───── Supplied material ─────
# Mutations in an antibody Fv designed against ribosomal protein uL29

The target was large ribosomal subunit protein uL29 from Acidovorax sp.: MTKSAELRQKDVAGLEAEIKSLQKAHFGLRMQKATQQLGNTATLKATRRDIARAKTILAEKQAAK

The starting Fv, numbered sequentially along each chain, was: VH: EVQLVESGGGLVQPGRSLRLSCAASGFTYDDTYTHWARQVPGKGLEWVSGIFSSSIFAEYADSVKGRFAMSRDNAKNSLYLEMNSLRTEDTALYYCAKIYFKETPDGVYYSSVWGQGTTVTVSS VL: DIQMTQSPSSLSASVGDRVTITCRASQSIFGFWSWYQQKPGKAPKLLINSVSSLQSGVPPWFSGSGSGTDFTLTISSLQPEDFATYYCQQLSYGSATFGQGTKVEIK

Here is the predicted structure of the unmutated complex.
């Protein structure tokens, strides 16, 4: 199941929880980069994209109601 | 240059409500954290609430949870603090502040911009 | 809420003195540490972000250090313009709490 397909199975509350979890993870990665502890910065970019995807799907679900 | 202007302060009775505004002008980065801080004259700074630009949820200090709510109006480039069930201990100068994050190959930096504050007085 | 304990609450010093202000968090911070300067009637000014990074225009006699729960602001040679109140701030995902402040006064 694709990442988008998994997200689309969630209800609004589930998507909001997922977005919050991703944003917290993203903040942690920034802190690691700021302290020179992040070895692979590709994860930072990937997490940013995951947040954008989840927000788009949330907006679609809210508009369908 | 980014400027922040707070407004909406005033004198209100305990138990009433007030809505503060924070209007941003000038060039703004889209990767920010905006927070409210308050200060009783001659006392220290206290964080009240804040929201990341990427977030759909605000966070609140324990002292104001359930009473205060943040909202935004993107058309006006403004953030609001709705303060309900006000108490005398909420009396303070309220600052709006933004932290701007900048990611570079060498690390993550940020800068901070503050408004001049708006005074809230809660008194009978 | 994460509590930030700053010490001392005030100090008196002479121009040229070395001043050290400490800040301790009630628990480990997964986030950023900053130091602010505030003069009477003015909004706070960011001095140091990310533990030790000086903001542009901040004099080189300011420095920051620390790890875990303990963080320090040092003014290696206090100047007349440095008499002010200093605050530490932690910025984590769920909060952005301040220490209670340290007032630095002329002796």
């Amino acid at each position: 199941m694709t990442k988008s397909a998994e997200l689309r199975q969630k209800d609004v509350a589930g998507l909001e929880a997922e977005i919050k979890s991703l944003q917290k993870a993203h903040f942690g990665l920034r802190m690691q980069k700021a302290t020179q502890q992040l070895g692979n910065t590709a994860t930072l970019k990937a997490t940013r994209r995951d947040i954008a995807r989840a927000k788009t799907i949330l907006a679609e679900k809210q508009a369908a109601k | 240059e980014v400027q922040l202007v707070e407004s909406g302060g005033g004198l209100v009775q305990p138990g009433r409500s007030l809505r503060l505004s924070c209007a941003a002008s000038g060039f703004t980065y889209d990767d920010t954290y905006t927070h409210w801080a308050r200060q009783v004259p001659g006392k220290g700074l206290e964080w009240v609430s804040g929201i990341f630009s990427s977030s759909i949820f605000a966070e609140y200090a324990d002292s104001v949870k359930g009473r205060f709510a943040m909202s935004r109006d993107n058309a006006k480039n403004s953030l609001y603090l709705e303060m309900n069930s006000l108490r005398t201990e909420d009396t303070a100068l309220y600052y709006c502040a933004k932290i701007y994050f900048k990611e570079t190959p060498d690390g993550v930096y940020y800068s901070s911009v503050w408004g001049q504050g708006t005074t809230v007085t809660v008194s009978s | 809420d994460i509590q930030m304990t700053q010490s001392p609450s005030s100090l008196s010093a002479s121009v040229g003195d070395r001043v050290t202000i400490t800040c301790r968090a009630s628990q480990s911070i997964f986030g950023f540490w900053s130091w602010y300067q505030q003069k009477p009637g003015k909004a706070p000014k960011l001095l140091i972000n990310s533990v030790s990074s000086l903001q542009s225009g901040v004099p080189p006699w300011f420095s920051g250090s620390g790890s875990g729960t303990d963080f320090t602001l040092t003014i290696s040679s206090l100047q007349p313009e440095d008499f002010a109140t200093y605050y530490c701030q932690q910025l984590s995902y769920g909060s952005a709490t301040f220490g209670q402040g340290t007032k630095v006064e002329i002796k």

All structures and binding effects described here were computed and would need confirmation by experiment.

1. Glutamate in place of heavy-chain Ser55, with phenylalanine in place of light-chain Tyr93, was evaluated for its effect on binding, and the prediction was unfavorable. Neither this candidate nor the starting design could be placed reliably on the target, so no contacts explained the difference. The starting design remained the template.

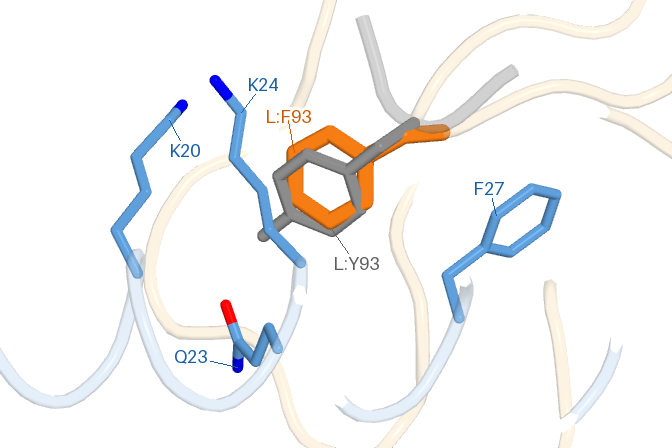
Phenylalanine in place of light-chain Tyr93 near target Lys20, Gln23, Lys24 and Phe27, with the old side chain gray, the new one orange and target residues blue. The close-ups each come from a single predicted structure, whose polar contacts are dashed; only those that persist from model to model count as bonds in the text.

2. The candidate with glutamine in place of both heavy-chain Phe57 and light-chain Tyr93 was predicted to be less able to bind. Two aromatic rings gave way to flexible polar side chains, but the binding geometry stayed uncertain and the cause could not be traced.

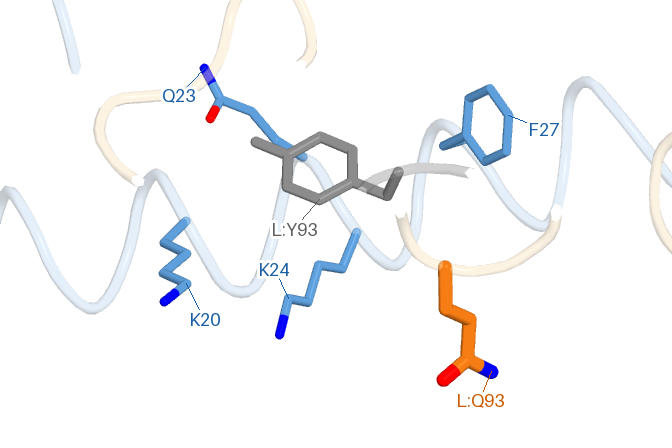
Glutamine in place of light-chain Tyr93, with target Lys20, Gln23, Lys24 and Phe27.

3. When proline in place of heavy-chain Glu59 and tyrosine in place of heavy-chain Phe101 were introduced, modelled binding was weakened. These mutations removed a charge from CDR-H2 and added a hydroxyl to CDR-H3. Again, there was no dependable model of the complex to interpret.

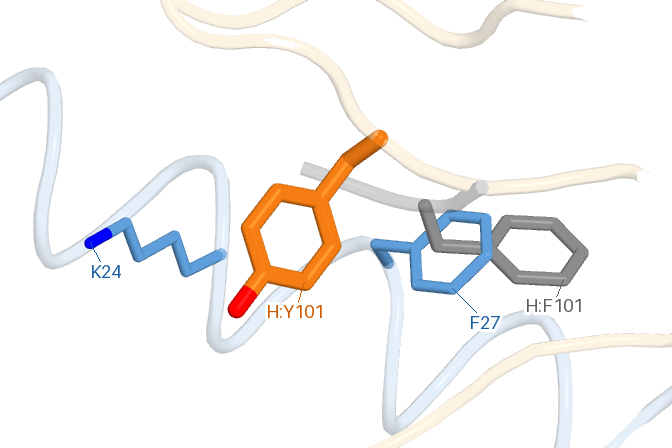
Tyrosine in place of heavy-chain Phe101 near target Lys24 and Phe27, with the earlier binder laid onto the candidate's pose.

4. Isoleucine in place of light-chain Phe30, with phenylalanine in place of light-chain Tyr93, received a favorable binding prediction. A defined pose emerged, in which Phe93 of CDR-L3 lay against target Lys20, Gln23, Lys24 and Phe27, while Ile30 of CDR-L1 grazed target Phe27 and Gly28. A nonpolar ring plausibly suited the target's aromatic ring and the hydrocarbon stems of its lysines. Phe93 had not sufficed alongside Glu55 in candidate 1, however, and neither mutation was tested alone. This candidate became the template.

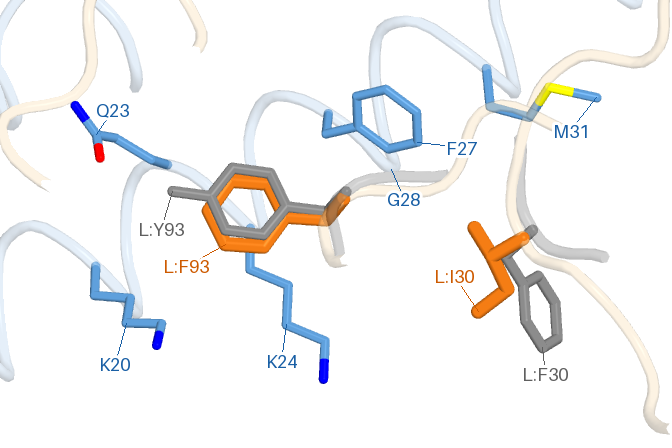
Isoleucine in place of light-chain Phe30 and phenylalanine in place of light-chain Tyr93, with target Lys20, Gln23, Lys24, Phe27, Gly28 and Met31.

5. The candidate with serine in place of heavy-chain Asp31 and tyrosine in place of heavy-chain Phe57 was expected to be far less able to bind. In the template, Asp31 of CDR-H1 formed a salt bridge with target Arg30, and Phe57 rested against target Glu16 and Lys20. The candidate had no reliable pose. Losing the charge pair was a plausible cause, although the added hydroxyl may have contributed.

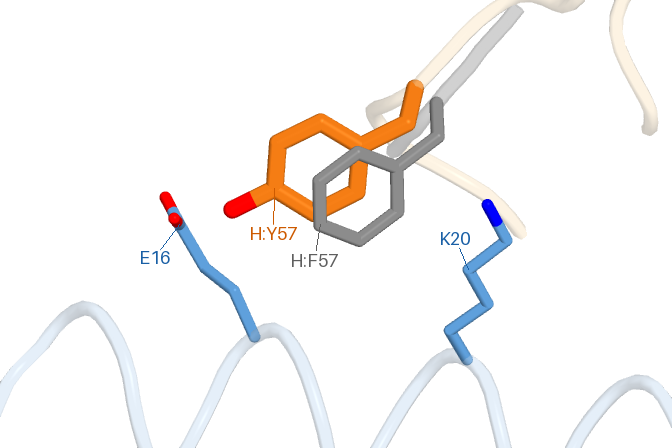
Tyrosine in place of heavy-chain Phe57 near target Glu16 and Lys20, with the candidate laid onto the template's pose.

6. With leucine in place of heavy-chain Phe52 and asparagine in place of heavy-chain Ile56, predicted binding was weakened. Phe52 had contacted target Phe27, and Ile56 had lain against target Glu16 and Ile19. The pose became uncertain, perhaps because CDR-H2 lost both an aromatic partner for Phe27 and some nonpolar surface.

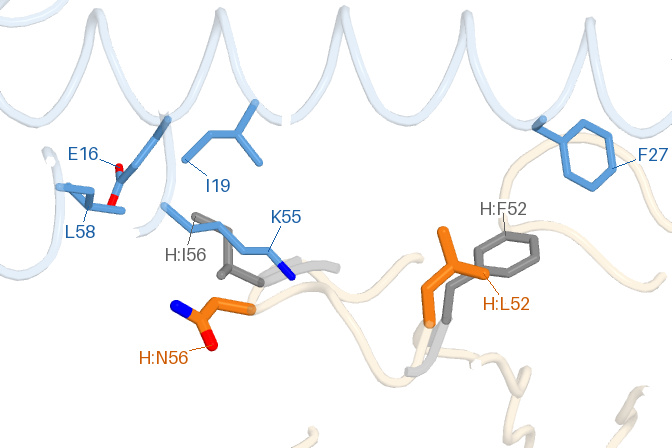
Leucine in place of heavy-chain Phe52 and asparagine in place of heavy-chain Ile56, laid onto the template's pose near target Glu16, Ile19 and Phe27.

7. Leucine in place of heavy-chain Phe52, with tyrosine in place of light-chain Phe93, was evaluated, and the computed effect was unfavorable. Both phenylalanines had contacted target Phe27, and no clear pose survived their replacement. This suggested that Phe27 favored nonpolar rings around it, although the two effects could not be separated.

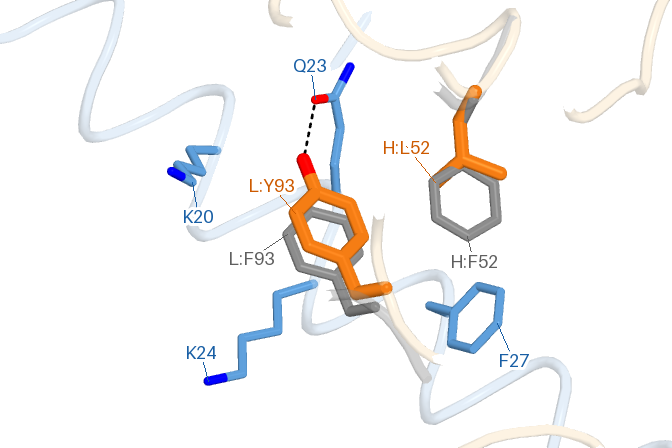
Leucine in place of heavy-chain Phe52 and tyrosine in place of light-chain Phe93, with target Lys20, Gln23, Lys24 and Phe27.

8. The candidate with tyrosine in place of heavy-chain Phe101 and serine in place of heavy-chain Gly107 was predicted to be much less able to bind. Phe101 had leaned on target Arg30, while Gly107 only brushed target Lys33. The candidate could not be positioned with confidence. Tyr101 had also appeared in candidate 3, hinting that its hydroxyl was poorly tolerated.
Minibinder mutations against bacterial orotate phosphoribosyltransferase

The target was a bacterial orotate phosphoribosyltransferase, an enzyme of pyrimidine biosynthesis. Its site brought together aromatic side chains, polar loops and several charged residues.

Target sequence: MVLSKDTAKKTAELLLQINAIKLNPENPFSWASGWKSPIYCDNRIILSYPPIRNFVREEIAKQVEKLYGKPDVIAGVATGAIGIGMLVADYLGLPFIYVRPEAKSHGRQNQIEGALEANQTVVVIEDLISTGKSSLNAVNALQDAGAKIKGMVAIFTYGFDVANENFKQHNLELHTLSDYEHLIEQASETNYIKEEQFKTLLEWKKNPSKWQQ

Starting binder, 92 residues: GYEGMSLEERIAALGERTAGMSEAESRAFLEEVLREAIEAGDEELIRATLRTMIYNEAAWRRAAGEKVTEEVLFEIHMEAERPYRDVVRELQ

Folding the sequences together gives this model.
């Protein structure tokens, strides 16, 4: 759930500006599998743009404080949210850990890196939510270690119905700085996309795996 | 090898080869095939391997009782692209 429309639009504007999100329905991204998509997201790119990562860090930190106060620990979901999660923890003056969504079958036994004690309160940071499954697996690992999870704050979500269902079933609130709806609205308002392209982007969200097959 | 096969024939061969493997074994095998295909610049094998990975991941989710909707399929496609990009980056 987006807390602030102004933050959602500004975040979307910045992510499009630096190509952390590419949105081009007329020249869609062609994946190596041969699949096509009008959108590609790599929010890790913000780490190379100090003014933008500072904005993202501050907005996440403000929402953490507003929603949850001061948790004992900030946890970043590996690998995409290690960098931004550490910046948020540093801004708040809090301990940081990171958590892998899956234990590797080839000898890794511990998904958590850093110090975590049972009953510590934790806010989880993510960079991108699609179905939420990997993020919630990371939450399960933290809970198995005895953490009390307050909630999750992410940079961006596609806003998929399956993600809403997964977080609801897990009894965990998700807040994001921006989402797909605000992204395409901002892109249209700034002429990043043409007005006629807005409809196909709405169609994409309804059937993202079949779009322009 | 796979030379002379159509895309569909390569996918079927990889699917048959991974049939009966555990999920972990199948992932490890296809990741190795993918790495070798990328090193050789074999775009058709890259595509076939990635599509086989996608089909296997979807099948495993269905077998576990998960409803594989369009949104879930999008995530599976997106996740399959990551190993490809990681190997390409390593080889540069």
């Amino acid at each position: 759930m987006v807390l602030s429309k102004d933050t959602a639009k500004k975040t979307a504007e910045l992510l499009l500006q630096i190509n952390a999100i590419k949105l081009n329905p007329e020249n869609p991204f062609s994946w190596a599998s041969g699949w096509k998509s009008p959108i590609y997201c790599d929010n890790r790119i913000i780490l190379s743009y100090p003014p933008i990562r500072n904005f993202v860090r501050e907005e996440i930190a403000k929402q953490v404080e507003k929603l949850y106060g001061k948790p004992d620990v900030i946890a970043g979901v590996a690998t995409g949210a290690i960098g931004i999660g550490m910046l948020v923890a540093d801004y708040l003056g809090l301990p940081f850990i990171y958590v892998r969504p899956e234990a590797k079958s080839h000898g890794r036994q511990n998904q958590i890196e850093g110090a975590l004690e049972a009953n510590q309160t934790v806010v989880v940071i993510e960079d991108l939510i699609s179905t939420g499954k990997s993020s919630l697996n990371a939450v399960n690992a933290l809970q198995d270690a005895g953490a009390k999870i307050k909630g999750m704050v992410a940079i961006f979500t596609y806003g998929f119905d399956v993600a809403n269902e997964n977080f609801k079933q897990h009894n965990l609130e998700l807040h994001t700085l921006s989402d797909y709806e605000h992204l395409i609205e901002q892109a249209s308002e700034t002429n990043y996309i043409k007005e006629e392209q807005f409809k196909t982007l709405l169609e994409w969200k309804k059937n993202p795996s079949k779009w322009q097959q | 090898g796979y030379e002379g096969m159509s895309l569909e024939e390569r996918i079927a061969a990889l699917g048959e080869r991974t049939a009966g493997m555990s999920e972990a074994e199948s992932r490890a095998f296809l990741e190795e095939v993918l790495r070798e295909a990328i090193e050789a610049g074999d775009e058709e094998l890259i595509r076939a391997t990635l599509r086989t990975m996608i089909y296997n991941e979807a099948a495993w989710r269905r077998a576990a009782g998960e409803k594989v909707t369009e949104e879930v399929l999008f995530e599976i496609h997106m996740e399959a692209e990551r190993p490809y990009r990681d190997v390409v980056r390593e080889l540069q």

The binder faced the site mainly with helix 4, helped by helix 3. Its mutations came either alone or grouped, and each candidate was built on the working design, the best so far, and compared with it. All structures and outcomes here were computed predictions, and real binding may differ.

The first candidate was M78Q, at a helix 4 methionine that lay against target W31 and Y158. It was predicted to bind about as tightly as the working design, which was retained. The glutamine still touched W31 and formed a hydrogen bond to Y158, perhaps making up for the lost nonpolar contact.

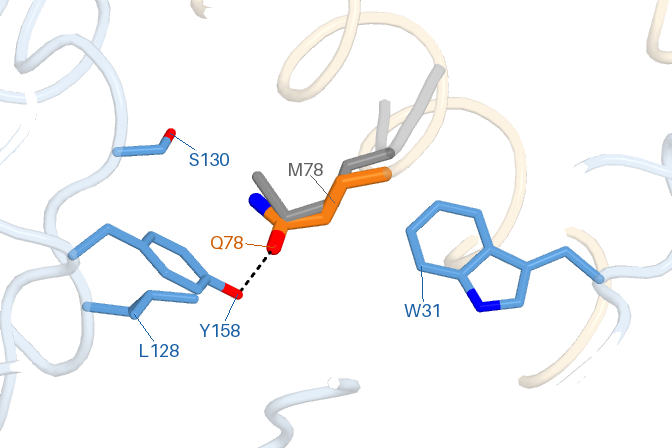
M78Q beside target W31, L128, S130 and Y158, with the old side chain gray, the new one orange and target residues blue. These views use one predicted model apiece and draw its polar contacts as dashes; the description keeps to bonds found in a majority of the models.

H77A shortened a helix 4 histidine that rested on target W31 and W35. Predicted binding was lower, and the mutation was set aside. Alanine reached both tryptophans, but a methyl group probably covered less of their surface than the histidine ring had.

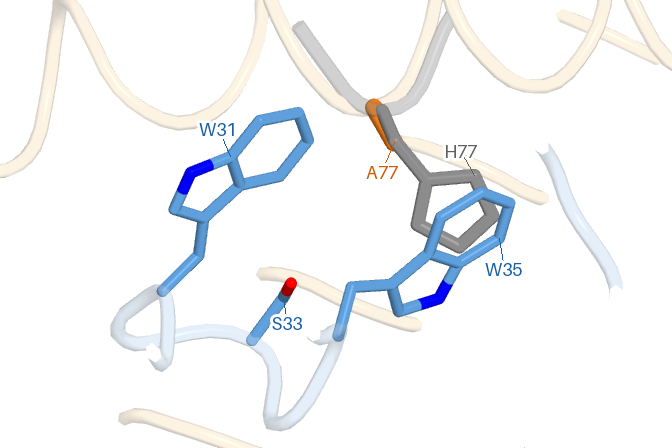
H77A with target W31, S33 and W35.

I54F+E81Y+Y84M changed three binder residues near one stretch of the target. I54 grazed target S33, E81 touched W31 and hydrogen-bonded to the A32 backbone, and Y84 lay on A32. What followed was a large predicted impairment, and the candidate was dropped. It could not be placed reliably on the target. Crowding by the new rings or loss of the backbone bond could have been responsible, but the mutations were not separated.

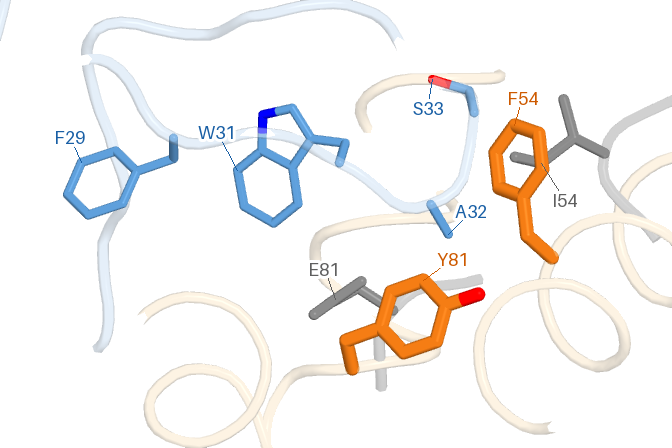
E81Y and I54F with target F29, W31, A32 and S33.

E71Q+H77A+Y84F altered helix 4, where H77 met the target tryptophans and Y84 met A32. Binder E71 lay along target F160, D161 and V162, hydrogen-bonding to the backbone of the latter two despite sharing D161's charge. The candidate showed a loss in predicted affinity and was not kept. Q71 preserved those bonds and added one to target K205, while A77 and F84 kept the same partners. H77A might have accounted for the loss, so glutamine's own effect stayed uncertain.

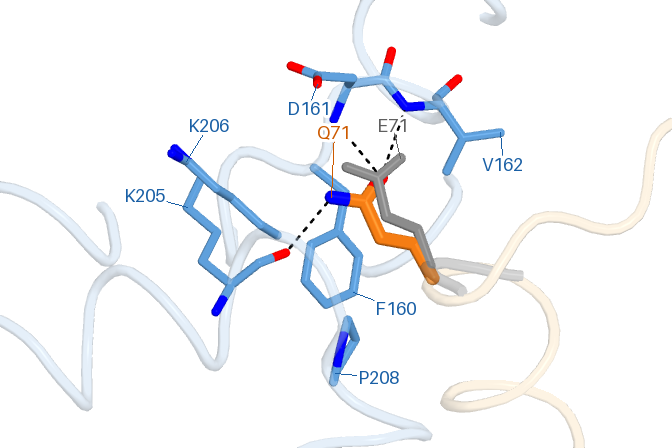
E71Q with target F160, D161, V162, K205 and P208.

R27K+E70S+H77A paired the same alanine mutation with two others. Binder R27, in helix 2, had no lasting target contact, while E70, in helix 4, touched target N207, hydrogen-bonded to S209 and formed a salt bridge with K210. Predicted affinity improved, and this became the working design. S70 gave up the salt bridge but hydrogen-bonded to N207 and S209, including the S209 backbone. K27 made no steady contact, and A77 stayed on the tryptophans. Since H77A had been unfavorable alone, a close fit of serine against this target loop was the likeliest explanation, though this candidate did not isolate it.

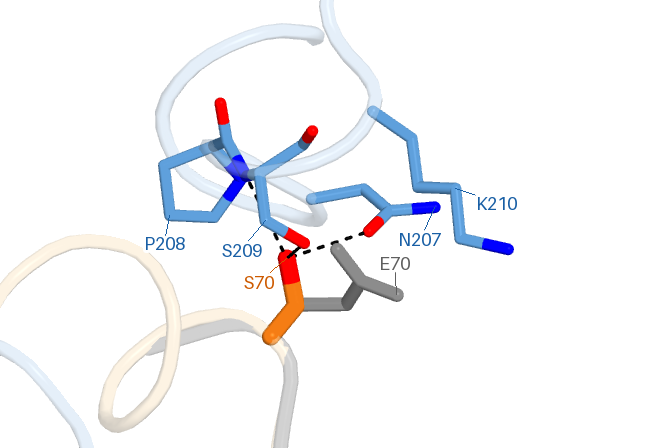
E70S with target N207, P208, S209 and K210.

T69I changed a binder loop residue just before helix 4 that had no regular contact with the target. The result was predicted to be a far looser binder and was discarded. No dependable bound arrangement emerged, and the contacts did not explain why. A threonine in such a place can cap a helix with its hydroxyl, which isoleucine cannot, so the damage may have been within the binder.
─────
### To do
For every line above with the word "orotate" in it, make a copy.

### Worked solution
Minibinder mutations against bacterial orotate phosphoribosyltransferase
The target was a bacterial orotate phosphoribosyltransferase, an enzyme of pyrimidine biosynthesis. Its site brought together aromatic side chains, polar loops and several charged residues.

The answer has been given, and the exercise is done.